Real estate company

Collapse of Saskatoon real estate company leaves millions missing, court documents show

A Saskatoon real estate company controlling hundreds of properties has gone out of business and left millions of dollars from dozens of investors missing.

That’s according to court documents obtained by CTV News.

Epic Alliance Real Estate Inc., which according to its own promotional materials controlled 504 properties in Saskatoon and North Battleford – valued at $126 million in total, closed in January.

Saskatchewan’s Financial and Consumer Affairs Authority (FCAA) issued a temporary cease trade order in October.

The company’s two co-founders, Rochelle Laflamme and Alisa Thompson, informed investors of the company’s demise during a 16-minute Zoom call on January 19.

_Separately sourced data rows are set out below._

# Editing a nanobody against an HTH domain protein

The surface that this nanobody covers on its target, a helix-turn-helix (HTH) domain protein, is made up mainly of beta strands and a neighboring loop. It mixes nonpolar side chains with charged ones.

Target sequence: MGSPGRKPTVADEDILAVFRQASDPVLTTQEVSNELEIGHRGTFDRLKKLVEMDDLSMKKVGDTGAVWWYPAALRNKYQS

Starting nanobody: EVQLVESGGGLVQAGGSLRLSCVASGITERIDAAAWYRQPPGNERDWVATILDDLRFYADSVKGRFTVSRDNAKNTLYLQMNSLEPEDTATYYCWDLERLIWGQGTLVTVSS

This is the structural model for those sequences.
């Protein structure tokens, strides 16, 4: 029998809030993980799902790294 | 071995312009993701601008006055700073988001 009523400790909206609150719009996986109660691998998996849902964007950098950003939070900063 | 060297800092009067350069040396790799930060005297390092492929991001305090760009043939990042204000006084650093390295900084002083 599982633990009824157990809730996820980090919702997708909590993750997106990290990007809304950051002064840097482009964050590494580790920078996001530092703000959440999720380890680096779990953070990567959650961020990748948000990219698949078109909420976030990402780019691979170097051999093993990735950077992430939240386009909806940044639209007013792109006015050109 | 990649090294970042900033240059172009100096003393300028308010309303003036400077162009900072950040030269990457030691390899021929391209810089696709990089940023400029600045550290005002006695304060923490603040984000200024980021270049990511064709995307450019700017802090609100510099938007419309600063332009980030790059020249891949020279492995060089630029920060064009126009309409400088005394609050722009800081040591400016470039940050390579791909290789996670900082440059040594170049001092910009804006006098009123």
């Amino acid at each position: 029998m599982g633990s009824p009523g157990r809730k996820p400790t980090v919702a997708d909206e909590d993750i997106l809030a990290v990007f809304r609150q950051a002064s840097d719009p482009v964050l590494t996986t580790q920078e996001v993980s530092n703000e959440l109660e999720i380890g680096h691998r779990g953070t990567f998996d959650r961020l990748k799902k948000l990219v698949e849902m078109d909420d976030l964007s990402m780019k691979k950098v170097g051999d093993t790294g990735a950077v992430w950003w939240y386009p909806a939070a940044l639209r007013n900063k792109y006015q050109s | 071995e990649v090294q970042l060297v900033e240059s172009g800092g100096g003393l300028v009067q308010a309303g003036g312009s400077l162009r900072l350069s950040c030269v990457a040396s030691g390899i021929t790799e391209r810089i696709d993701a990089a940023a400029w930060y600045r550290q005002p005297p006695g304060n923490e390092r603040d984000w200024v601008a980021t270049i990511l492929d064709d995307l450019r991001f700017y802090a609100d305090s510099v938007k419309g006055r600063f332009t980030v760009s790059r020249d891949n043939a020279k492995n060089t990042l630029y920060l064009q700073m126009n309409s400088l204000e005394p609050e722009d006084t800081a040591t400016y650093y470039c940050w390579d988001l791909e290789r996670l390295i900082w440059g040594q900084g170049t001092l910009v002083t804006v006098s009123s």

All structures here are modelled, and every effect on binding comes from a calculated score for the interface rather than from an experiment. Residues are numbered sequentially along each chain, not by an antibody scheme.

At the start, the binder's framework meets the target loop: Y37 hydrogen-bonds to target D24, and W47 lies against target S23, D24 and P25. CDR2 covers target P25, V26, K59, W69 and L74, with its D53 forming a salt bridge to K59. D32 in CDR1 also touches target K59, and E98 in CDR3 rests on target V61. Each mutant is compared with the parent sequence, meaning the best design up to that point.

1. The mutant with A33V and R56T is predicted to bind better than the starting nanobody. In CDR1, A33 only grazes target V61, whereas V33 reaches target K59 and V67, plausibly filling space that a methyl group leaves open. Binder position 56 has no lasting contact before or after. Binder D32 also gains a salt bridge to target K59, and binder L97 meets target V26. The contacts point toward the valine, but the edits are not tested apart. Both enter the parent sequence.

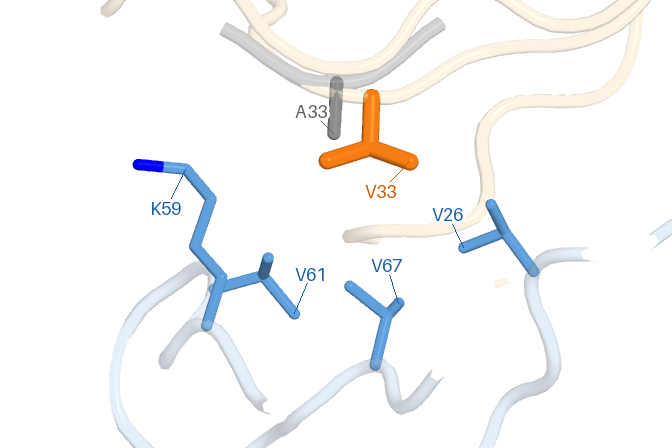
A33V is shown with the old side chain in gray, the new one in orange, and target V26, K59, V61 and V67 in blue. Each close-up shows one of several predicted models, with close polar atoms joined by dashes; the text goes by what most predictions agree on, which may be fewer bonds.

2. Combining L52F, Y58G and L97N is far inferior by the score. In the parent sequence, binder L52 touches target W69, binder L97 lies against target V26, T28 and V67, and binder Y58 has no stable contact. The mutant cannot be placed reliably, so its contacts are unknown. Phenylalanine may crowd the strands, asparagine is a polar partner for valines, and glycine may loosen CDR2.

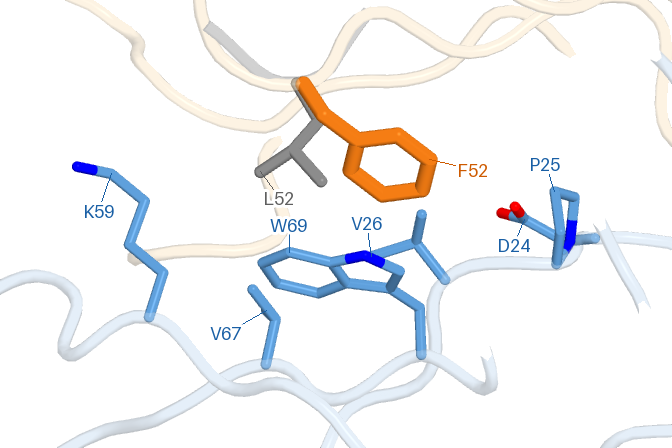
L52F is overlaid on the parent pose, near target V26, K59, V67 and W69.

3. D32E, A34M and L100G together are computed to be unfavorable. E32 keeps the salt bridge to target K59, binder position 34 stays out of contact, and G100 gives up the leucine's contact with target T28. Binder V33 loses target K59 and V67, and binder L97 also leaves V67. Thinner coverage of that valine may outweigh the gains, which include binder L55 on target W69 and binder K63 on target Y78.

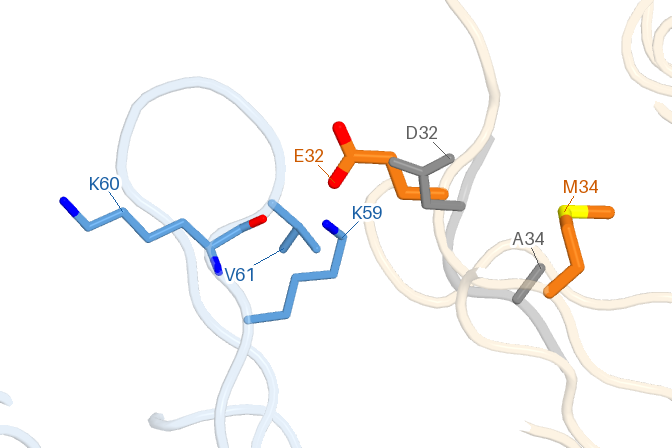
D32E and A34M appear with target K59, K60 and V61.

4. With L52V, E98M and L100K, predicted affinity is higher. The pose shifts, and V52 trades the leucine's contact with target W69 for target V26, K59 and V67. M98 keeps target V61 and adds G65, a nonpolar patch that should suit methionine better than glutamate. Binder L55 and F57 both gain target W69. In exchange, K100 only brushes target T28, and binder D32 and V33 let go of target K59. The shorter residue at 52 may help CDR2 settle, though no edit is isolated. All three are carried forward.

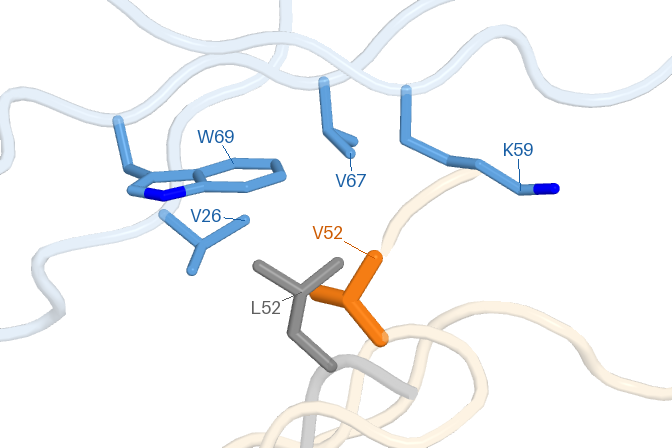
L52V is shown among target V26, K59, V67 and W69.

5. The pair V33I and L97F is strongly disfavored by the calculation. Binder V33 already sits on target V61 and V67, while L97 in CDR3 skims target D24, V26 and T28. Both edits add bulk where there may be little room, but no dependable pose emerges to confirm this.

“We just couldn’t go back on the no-trade order. The FCAA screwed us over, so that’s it,” said a transcript of the call.

Attempts by CTV News to contact Laflamme and Thompson were unsuccessful.

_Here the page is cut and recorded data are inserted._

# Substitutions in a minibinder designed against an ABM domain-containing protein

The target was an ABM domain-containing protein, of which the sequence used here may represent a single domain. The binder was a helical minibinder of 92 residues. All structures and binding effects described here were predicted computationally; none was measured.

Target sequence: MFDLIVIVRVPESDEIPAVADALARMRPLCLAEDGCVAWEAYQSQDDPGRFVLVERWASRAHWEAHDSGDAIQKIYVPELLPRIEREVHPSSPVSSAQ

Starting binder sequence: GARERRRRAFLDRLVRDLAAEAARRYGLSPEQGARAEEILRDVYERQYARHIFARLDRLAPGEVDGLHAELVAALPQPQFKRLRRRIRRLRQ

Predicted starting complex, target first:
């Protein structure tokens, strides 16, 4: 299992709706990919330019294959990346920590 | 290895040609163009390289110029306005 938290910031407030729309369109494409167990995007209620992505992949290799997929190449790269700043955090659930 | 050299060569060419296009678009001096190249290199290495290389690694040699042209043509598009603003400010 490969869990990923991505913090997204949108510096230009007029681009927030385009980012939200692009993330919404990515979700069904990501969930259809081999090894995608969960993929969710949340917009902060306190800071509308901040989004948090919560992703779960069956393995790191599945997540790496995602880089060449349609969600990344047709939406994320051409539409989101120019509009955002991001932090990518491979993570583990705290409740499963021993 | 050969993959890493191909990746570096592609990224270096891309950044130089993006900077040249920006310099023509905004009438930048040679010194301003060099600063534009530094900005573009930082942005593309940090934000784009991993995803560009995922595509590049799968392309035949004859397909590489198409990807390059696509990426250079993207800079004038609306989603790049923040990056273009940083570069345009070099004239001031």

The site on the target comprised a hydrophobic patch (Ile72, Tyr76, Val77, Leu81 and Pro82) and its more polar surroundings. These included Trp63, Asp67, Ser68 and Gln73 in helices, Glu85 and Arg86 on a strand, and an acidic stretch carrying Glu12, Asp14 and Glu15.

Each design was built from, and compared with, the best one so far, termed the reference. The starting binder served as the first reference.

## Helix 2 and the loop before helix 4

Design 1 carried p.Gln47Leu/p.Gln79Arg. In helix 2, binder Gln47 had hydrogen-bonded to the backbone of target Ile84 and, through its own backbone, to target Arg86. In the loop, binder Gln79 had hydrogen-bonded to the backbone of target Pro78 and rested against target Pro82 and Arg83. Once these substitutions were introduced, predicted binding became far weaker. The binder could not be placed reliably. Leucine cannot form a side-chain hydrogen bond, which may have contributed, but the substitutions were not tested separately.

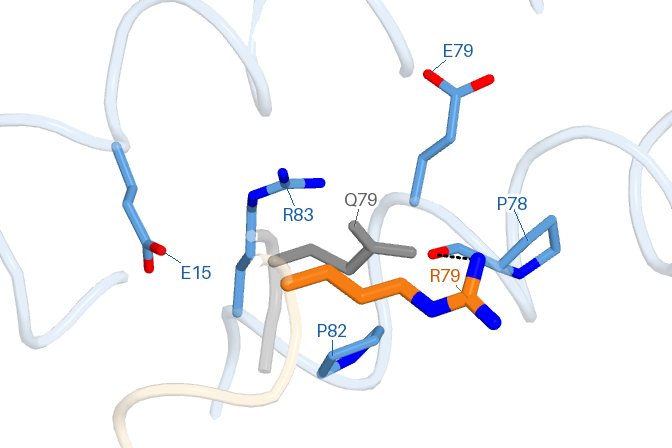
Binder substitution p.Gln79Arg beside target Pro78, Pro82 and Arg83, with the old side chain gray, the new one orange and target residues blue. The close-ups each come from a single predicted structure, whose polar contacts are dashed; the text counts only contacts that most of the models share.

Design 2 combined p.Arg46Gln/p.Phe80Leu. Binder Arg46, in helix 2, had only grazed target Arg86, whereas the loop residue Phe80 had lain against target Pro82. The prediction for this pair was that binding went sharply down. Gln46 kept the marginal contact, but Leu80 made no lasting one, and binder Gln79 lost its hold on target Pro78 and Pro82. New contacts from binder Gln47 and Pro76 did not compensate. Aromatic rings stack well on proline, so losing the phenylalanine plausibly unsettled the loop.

The shutdown left investors – mostly from British Columbia and Ontario scrambling to find out what happened to their money.

Epic Alliance offered investors a “hassle-free” landlord program – managing homes for out-of-province investors.

“It’s a crap sandwich and we know you’re invested with us and we know a lot of people have stepped up for success,” they said, telling investors they now owned their properties.

Under the landlord program, the investor would take out the mortgage on the home and Epic would take responsibility for everything else, like finding tenants and maintaining the property.

This program promised the investor a guaranteed rate of return of 15%.

At one point, the couple spoke of “trying to hand over” hundreds of properties as they tried to get keys from all unsuspecting owners.

“Unfortunately, anyone who had unsecured debt…it’s all gone. It’s all gone. No more business and that’s what it is,” the transcript said.

In the video, the couple said Epic Alliance would go bankrupt.

“Unfortunately, that’s where we are. So we had to lay off just about everyone last Friday and we’re closing the doors,” the transcript reads.

The company also raised funds through promissory notes – where investors loaned money to be repaid with interest.

These notes included the loan amount, start and end date, and interest rate.

Epic requested investments between $50,000 and $500,000 in exchange for the promissory notes

The company also offered a “fund-a-flip” program, in which investors could buy homes through Epic – which would oversee improvements and upgrades – and then resell them for a profit, often advertised as a 10 return. % on a one-year investment.

“We tried. For us, we’re running out of time. We’re running out of resources. There’s nothing left,” the couple said during their Zoom call with investors.

One hundred and twenty investors have since managed to get a special investigator appointed to try to find out what happened to their money.

Court of Queen’s Bench Judge Allisen Rothery assigned accounting firm Ernst and Young to investigate potential losses estimated at $10 million to $20 million. The conclusions must be revealed to the court at the end of April.